Symbolic "De-financialization", Non-profit Foundation Takes Over NFT Totem
The buyer in this sale, Infinite Node Foundation, is a non-profit foundation established in 2025 by venture capitalist Micky Malka and curator Becky Kleiner. Its vision is to incorporate internet-native art into the mainstream cultural system and to engage in research, exhibitions, and archiving.
According to NODE, this acquisition is not a traditional merger and acquisition. The foundation has committed to building a permanent exhibition space in Palo Alto, where it will showcase the complete 10,000 CryptoPunks avatars for the first time. This is the first time in NFT history that a project is curated in its entirety. At the same time, the exhibition hall will run a real-time Ethereum node, emphasizing the "on-chain locality" and "immutability" of on-chain art.
The language of NODE is very clear; they want to advocate for a formal position for internet-native art within the academic system and museum institutions. It seems that CryptoPunks is undergoing a transformation of identity, no longer a speculative commodity, but rather a "cultural heritage" that can be exhibited, studied, and narrated.
But this transformation is not entirely romantic. Although the transaction amount has not been disclosed, the $25 million cultural donation fund established by NODE may suggest Yuga Labs' "profit-taking exit."

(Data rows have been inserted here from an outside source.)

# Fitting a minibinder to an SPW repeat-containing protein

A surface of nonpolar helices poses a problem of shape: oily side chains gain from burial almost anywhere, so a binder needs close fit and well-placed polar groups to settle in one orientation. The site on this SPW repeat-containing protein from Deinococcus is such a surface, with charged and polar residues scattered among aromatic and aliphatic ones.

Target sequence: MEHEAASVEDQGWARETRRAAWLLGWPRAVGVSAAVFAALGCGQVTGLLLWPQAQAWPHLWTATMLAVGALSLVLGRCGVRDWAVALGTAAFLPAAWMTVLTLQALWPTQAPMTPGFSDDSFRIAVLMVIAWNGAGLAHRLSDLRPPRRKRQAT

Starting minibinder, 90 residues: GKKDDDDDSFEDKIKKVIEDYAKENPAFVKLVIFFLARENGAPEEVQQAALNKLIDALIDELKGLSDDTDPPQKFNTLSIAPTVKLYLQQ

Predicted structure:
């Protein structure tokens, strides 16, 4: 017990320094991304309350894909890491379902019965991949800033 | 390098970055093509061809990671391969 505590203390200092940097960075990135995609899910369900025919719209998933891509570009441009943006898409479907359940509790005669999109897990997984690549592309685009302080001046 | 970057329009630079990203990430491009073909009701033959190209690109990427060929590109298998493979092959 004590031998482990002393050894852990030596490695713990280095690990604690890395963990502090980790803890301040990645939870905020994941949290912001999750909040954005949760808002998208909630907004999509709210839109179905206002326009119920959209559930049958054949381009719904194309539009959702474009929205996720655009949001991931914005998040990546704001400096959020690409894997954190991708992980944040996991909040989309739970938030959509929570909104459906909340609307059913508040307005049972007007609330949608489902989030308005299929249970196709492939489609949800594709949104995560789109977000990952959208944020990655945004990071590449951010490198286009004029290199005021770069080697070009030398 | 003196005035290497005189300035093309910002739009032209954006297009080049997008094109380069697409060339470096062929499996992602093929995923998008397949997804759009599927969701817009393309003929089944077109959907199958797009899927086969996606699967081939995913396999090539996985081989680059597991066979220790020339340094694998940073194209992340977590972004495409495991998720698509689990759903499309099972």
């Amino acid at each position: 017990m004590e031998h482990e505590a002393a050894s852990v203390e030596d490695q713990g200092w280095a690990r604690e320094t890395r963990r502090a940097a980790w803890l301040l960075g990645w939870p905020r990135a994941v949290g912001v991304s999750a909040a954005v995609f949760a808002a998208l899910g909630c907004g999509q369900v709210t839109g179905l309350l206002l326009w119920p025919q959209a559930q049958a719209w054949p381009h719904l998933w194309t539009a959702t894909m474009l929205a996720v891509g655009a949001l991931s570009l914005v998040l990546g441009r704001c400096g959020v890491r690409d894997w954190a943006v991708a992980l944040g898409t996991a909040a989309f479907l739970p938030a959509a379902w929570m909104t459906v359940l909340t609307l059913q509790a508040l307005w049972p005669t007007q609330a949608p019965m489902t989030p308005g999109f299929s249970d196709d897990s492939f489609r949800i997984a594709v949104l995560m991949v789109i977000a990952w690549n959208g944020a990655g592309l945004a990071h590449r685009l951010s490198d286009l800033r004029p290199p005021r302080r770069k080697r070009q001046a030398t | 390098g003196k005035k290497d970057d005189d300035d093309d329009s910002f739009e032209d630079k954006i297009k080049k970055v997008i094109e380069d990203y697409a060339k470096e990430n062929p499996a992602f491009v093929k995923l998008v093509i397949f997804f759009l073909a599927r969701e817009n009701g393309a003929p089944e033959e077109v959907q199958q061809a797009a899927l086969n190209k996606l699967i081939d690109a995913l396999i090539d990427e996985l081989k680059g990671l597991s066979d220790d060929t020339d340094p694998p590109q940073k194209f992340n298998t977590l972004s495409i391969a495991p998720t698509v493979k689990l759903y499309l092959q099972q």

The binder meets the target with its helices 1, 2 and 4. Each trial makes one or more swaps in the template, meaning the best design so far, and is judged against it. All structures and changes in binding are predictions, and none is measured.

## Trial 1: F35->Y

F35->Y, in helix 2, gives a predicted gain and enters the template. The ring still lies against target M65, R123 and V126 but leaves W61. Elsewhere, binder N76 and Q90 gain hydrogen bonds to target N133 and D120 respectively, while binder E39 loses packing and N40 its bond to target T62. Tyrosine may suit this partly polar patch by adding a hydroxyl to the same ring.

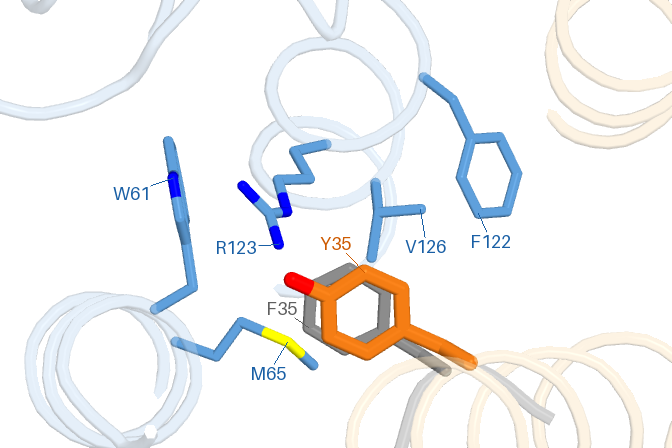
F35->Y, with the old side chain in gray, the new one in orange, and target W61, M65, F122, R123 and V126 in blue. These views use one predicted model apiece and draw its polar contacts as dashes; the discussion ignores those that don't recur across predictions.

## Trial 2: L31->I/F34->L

For the latter, selling CryptoPunks is more like a resource focus and financial optimization. Yuga launched large-scale layoffs in 2024 and clearly concentrated its business core on the Otherside virtual world and ApeCoin ecosystem. Selling Punks may be a rational divestment.
Who is defining the "artistic nature" of NFTs?

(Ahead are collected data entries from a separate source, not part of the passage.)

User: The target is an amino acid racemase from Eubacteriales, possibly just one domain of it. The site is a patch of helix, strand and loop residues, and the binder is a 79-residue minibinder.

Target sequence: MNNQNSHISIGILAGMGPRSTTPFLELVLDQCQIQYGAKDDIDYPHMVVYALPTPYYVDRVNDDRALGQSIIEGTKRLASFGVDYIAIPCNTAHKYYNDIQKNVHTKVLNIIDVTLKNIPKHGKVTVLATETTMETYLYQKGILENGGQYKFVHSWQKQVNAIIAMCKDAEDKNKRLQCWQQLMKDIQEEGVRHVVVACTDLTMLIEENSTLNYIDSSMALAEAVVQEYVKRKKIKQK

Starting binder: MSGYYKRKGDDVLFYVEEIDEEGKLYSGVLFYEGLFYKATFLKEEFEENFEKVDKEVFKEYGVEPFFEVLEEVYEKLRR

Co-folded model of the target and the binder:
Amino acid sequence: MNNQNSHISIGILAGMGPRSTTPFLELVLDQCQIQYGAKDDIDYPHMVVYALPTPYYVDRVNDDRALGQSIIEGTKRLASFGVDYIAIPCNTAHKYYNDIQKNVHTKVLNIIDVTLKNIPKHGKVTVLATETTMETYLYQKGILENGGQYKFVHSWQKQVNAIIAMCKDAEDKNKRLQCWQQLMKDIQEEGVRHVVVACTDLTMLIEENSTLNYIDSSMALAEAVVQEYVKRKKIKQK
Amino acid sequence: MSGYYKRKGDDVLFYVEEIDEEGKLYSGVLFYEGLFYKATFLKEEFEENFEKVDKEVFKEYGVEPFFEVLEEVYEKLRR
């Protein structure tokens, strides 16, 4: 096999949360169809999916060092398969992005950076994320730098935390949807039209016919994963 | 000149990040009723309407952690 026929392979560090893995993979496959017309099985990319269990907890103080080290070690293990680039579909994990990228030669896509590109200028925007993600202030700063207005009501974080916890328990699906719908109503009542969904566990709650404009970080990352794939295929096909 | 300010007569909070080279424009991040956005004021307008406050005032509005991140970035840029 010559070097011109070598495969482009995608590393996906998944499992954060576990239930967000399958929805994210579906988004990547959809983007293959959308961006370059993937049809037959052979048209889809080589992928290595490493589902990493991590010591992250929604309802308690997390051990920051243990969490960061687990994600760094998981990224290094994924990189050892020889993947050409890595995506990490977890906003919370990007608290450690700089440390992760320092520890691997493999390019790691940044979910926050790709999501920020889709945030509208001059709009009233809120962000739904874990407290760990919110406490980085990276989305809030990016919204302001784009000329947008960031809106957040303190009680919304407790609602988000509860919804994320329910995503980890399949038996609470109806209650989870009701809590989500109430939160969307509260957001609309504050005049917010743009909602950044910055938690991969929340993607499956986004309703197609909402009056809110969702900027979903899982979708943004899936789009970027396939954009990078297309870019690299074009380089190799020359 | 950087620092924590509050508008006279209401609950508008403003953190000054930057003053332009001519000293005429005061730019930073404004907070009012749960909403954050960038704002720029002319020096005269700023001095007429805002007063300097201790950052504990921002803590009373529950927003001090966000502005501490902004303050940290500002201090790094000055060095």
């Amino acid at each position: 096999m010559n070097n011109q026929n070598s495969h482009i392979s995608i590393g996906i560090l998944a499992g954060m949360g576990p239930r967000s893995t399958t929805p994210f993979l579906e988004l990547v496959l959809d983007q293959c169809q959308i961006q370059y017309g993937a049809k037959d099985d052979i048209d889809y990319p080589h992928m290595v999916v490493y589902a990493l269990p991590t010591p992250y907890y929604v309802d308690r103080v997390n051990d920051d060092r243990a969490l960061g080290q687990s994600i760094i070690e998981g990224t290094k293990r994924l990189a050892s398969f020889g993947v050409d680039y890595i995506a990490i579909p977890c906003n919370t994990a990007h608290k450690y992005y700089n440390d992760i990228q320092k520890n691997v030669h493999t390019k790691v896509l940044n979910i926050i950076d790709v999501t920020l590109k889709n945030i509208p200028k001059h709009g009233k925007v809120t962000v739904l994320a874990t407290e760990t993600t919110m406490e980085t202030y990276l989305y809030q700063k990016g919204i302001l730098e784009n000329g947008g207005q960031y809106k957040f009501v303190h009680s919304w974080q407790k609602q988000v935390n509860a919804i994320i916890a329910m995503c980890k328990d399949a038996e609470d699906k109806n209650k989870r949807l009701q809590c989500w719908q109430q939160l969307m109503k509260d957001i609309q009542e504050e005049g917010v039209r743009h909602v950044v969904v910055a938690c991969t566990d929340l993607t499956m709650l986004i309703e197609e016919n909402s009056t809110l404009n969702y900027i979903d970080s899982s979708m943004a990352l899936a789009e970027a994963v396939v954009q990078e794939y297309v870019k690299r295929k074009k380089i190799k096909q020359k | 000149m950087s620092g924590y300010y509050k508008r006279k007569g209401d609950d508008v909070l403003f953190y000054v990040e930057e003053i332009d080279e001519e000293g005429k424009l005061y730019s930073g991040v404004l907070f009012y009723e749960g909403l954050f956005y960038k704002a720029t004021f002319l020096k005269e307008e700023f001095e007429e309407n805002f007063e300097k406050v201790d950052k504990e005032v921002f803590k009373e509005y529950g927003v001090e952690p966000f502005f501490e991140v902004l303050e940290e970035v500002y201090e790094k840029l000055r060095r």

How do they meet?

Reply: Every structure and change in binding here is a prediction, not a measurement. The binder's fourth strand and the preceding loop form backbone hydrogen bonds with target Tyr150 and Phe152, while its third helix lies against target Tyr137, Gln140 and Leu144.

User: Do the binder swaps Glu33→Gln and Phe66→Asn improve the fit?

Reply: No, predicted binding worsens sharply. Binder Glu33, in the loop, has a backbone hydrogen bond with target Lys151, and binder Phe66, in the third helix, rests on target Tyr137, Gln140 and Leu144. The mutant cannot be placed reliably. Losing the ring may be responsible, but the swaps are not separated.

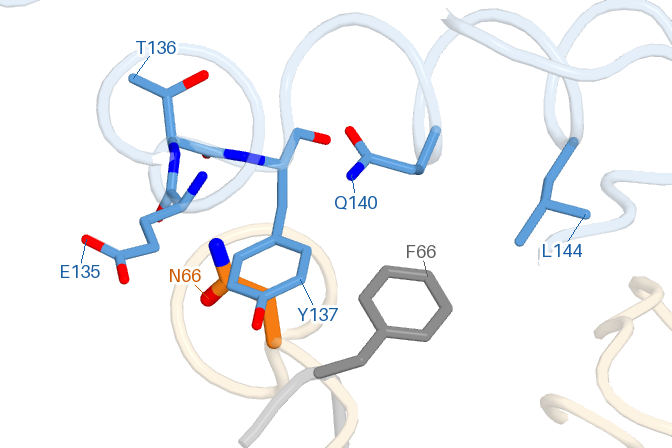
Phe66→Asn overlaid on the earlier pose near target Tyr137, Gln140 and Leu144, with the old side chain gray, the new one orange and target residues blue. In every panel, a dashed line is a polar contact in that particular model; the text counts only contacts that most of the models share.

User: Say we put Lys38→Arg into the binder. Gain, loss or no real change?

Interestingly, the main line behind this transaction is, to some extent, no longer about valuation or floor price, but rather about the status in art history.
The involvement of NODE has incorporated CryptoPunks into a more traditional cultural narrative: permanent collections, academic research, art curation... These terms sound more like the responsibilities of MoMA or the British Museum, rather than topics of daily discussion in the crypto community.
In fact, the trend of NFTs moving towards "museum-ization" has long been in existence. In 2023, Autoglyphs were collected and exhibited by the Serpentine Gallery in London; Fidenza and Ringers began to be classified by curatorial organizations as representatives of the "generative art movement"; Beeple's "Everydays" became the starting point for NFT "museum residency" after being auctioned at Christie's for 69 million dollars.
From this perspective, the emergence of NODE is a mild arrangement. It does not attempt to "empower" CryptoPunks nor does it change its original appearance, but instead incorporates it into a systematic track of artistic protection. If the buyer this time is a commercial company, its operational logic is likely to be IP licensing, commercial co-branding, and traffic monetization. Although these practices may bring short-term gains, they could potentially dilute the symbolic significance of CryptoPunks as a hallmark of digital native culture.
However, new questions arise: what is the next narrative for NFTs?
NODE stated in the announcement: "This is not a transfer of ownership, but a liberation." As CryptoPunks become old money, becoming a "collection," we may also be witnessing NFTs slowly turning from a high fluctuation financial experiment to a low-frequency cultural style. The transformation of CryptoPunks is like a mirror, reflecting the anxieties of this industry.